Антон, к которому уже вернулась его обычная живость, принес по моему знаку коньяк. Мало-помалу в кафе восстанавливалась обычная атмосфера. Старик продолжал: «Конечно, здесь нелегко освоиться, если ты привык к совсем другой жизни. Мы здесь все живем под властью чар. Хотим мы того или нет, но над нами свершается неизбежная судьба. И мы еще должны говорить спасибо — ведь могло бы быть много хуже. По крайней мере, над этой великой бессмыслицей иной раз можно посмеяться. Но многие — ох как многие! — не хотят в ней участвовать, особенно противятся ей новички. И когда внутреннее сопротивление непреложному становится слишком сильным, наступает встряска! Ее чувствует каждый; сегодня был как раз такой день».

Он умолк; печальная, покорная улыбка промелькнула на его лице. Я не мог выговорить ни слова. Кажется, теперь я напал на след тайны. Быть может, это и есть та самая тайна, что уже давно тревожит меня? И я рассказал своему соседу про те странные и неприятные вещи, свидетелем которых я был, включая только что пережитый ужас. Я ничего не утаил.

Старик выслушал меня участливо и задумчиво.

«Мой милый юный друг, — он слегка покачал головой и наклонился ко мне, — не ломайте себе голову напрасно, никогда не противьтесь своему внутреннему голосу. Конечно, вы правы. У нас повсюду тайны, но они не поддаются объяснению. Слишком любопытный, скорее всего, обожжется. Находите утешение в работе, ведь работается в Перле очень хорошо. Со мной раньше было примерно то же, что с вами. Перед вами сидит старый друг природы, и можете мне поверить: я немало страдал от противоестественности этой страны. Но со временем осваиваешься; я живу тут без малого тринадцать лет, приспособился и даже нахожу много интересного. Нужно лишь умерить свои аппетиты, тогда и самая малость будет приносить отраду. Вот я, например, собираю вшей-книгоедов». Его глаза заблестели, и, загадочно улыбаясь, он с воодушевлением продолжал: «Похоже, я обнаружил новый вид. В здешнем архиве хранятся диковины, о которых мало кто подозревает. Кабинет № 69 — в настоящее время я охочусь в нем. Его превосходительство любезно предоставили мне его в полное распоряжение, я возлагаю на него все свои надежды! А теперь мне пора идти».

Сказав это, он вынул из кармана старинный зеленый футляр, достал из него роговые очки и водрузил их себе на нос. Прежде чем уйти, он отвесил мне старомодный поклон и представился: «Профессор Корнтойр, зоолог».
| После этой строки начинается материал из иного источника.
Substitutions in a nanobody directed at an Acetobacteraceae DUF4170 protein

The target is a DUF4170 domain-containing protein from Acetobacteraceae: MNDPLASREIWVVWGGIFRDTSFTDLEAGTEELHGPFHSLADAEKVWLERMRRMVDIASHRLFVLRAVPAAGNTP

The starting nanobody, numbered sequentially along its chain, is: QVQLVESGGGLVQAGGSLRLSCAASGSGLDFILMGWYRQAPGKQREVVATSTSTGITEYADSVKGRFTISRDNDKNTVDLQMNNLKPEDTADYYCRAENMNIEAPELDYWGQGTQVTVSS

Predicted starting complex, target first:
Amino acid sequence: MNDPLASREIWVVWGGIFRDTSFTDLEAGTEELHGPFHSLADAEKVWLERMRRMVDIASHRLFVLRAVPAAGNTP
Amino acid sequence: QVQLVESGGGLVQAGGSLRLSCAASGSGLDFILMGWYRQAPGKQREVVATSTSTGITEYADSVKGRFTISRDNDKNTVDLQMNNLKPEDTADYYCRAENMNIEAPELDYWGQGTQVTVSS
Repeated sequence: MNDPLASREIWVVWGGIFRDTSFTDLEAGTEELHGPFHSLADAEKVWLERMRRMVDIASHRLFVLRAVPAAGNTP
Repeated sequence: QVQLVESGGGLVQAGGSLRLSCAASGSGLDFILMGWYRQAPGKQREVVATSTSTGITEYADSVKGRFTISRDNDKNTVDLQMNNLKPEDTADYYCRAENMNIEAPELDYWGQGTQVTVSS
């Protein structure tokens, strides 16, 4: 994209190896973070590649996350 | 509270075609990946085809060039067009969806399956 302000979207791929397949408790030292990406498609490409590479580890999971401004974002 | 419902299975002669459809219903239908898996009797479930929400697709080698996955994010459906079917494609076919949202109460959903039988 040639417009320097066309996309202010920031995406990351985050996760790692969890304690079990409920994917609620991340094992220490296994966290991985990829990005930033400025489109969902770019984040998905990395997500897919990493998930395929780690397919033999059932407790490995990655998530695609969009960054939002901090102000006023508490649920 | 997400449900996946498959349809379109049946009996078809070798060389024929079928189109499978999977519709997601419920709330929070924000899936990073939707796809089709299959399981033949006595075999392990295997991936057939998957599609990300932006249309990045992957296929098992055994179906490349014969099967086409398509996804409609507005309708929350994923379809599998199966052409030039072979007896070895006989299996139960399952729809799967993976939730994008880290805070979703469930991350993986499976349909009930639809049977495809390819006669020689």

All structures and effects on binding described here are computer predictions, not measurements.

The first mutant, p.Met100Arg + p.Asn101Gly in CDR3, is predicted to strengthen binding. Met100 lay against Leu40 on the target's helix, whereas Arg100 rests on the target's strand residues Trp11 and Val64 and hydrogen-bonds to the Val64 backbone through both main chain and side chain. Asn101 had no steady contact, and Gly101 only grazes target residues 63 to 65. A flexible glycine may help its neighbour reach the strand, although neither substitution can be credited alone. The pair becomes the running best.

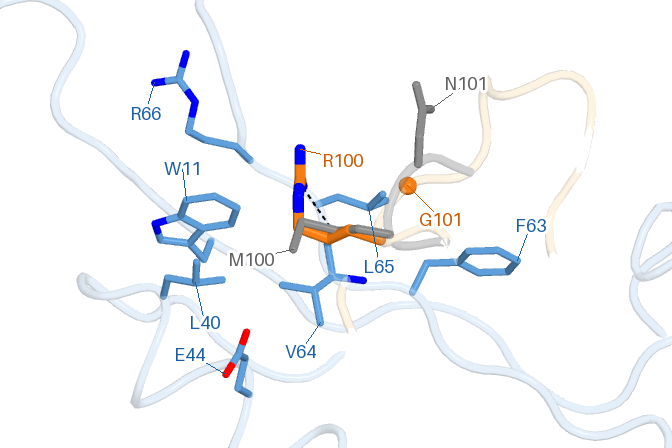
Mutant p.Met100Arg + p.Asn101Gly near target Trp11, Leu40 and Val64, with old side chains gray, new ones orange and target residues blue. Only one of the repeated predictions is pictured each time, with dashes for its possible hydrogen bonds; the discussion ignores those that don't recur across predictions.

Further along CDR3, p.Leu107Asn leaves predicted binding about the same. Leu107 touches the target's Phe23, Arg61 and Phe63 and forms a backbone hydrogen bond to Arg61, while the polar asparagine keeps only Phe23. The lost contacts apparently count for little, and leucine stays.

Я с симпатией смотрел ему вслед. Его своеобразные манеры, пышные, белые как снег волосы, привлекательное, проникнутое почти юношеским идеализмом лицо, скрупулезная опрятность костюма вплоть до серых гамаш и галош — одним словом, весь его облик чрезвычайно понравился мне.

Но я был совершенно разбит пережитыми волнениями. Еле переставляя ноги, поднялся я по лестнице на свой этаж. Жена в полном изнеможении распласталась на диване — впрочем, ничего другого я не ожидал. Она не сказала ни слова, ради меня она взяла себя в руки; я тоже счел за благо молчать, ибо лгать ей я не мог.

Я беспокойно ворочался в постели. Мне казалось, что я по-прежнему слышу тот бешеный топот и вижу неподвижный, вытаращенный глаз. Мои мысли вращались исключительно вокруг того, что я услышал от профессора. Значит, чары — и встряска? Я раздумывал о смысле этих слов. Ах, да. Мне вспомнился еще один необычный случай: буквально на днях я видел за одним домом нескольких парней с трещотками и барабанами. На мои расспросы они ответили: «Мы создаем добавочный шум». Меня бесил этот идиотизм, отныне я во всем находил признаки сумасшедшего дома. Сперва подобные вещи были нам в новинку, мы приникали к окну и ждали, пока внизу не произойдет какой-нибудь очередной бурлеск. Но в последние месяцы нам было не до смеха. Состояние здоровья моей жены постоянно ухудшалось. Одновременно с этим росло количество непонятных и жутких инцидентов. Мне приходилось скрывать от спутницы моей жизни многое из того, что я видел, дабы не подвергнуть ее непосредственной опасности. Замкнувшись в себе со своими тревогами, я чувствовал себя одиноко и тоскливо. К чему это еще могло привести? Я чувствовал, что погибаю!